One drawback that both fans and critics of synthetic turf agree on is that synthetic grass fields can get much hotter than natural grass. Stuart Gaffin, an associate research scientist at the Center for Climate Systems Research at Columbia University, initially became involved with the temperature issues of synthetic turf fields while conducting studies for another project on the cooling benefits of urban trees and parks. Using thermal satellite images and geographic information systems, Gaffin noticed that a number of the hottest spots in the city turned out to be synthetic turf fields.

Direct temperature measurements conducted during site visits showed that synthetic turf fields can get up to 60° hotter than grass, with surface temperatures reaching 160°F on summer days. “Exposures of ten minutes or longer to surface temperatures above 122°F can cause skin injuries, so this is a real concern,” said Joel Forman, medical director of the Pediatric Environmental Health Specialty Unit at Mount Sinai School of Medicine, speaking at a 6 December 2007 symposium on the issue.

Although it is often argued that one of the advantages of synthetic turf is that it does not need irrigation, some installations must be watered to control the excessive heat. In addition to heat control, the International Hockey Federation requires that college teams saturate synthetic turf fields before each practice and game to increase traction.

The EHHI study addressed the question of whether synthetic turf fields can contribute to increased water contamination from rain or from spraying or misting. The study found that 25 different chemical species and 4 metals (zinc, selenium, lead, and cadmium) could be released into water from rubber infill. Moreover, because synthetic turf is unable to absorb or filter rain-water, chemicals filter directly into storm drains and into the municipal sewer system without the beneficial filtration that live vegetation provides.

What Happens To Used Synthetic Grass?

Finally, what happens to synthetic turf fields when they are no longer usable?

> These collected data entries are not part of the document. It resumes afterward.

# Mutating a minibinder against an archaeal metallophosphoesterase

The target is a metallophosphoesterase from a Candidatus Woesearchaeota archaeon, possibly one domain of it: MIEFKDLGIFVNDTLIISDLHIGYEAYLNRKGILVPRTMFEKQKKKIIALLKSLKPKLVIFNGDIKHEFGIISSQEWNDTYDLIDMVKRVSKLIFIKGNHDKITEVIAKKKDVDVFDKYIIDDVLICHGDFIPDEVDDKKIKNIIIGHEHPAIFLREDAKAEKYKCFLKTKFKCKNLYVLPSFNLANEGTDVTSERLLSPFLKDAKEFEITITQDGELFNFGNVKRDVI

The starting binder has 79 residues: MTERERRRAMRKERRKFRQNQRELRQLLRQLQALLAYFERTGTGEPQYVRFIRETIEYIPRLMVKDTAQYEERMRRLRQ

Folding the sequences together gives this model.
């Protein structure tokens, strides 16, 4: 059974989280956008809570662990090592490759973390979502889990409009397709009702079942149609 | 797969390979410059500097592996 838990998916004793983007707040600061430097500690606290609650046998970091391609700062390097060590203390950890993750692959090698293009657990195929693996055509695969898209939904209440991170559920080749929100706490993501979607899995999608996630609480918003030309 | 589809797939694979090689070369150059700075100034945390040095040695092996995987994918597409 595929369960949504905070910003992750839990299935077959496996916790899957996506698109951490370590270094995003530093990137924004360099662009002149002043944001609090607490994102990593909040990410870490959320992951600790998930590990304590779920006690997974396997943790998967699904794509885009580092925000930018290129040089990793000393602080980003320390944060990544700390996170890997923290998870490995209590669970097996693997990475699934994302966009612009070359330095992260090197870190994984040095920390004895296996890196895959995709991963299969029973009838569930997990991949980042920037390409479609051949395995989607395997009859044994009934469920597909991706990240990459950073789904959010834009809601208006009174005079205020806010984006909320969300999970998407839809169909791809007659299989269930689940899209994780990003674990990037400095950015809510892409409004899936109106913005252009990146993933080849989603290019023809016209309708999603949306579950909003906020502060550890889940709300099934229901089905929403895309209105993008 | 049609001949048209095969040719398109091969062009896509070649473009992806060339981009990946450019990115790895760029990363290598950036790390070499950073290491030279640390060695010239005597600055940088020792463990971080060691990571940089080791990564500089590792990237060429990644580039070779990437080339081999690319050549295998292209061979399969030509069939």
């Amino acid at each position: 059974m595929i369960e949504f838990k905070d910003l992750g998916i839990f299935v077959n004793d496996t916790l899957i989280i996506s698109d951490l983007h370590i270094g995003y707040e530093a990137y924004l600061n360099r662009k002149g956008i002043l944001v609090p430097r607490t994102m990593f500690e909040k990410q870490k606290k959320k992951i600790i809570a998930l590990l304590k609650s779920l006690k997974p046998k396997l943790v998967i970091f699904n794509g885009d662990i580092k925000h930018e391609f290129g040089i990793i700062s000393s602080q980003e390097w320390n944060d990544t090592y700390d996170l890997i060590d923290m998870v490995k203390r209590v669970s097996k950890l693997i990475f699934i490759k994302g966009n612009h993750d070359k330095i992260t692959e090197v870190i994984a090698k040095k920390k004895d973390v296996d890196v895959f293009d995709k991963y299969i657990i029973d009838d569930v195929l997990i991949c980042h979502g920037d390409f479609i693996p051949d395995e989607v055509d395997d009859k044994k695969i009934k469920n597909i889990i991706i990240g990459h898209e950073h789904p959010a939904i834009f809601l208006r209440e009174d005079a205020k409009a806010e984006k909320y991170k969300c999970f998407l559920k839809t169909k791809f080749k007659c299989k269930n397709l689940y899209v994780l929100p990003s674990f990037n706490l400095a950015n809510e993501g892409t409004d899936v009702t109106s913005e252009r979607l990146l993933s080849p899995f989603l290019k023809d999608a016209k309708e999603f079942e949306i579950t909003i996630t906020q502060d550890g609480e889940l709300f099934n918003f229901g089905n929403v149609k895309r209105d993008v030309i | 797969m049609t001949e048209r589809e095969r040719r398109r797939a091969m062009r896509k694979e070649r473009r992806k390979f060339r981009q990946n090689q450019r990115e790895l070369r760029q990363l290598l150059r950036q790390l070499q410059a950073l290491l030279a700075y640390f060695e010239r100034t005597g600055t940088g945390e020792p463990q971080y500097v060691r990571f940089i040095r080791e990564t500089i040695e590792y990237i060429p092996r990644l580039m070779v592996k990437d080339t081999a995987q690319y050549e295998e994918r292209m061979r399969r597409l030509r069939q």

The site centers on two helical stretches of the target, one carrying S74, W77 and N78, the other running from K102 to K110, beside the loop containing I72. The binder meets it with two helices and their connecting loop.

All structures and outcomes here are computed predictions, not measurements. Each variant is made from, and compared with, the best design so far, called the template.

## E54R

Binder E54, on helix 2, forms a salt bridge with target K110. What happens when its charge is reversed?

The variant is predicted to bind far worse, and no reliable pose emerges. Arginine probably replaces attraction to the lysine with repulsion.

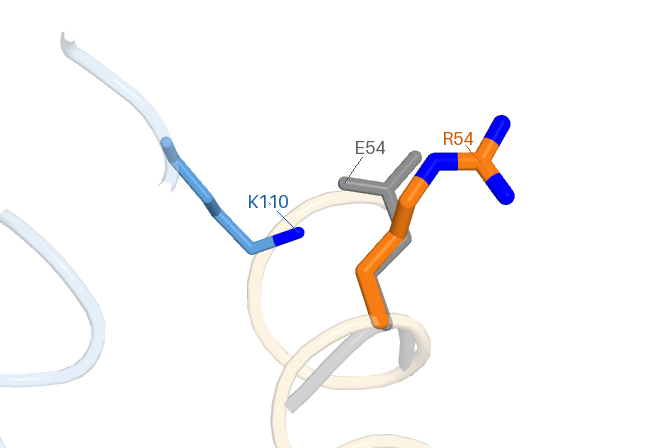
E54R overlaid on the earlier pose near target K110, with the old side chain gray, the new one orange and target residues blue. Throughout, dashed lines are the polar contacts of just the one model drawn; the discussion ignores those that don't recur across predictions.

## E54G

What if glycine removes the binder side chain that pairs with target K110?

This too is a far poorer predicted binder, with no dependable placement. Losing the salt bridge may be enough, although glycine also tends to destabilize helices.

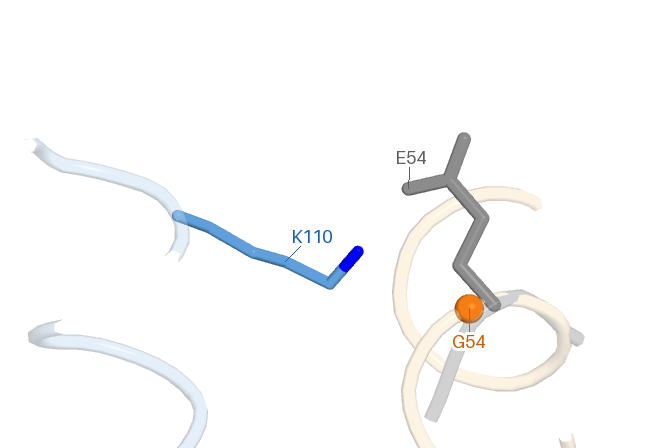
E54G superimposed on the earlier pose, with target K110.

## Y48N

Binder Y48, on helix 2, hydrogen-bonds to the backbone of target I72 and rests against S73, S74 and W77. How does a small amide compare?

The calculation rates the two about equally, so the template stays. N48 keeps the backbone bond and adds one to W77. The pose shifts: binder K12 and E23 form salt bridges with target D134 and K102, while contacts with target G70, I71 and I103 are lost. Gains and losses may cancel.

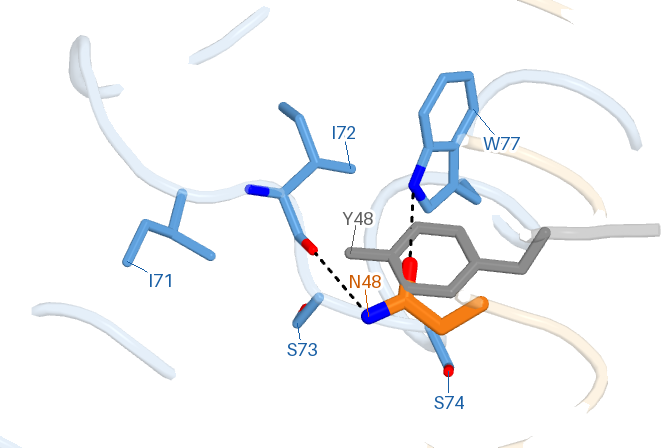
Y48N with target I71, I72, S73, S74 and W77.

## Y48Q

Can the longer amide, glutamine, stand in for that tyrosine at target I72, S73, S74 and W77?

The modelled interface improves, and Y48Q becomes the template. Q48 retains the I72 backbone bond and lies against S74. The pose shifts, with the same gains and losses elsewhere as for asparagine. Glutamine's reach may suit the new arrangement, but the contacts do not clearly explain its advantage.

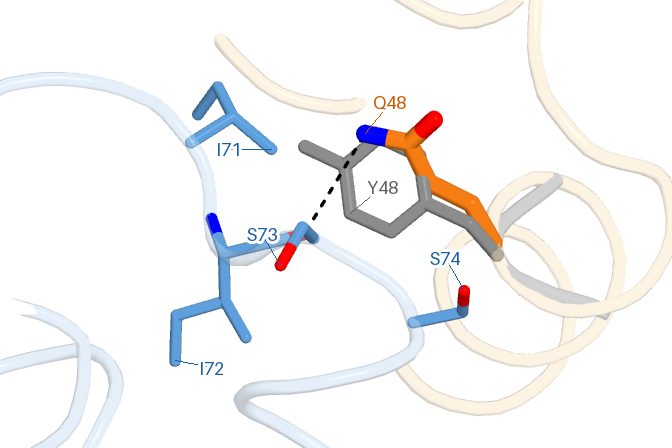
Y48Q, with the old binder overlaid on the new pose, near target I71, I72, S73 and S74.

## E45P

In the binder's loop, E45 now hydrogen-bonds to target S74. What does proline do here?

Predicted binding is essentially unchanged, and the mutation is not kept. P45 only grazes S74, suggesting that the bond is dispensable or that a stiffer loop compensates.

Industry estimates that synthetic turf fields have a lifespan of 10 to 12 years, whereupon the material must be disposed of appropriately. Rick Doyle, president of the Synthetic Turf Council, says the infill could be cleaned and reused; put to another purpose, such as for rubber asphalt; incinerated; used in place of soil to separate landfill layers; or otherwise recycled. Typically, however, it is landfilled.

Work is progressing on a replacement for rubber granule infill. In Italy a thermoplastic material is being developed and Mondo, a manufacturer of floor surfaces, produces Ecofill, a patented polyolefin-based granule used in synthetic turf. Another alternative is infill made from plant-derived materials. Synthetic turf manufacturer Limonta Sport produces Geo Safe Play, an infill made from coconut husks and cork.

The news is that work is being done to address many of the arguments against using synthetic grass for our sporting fields.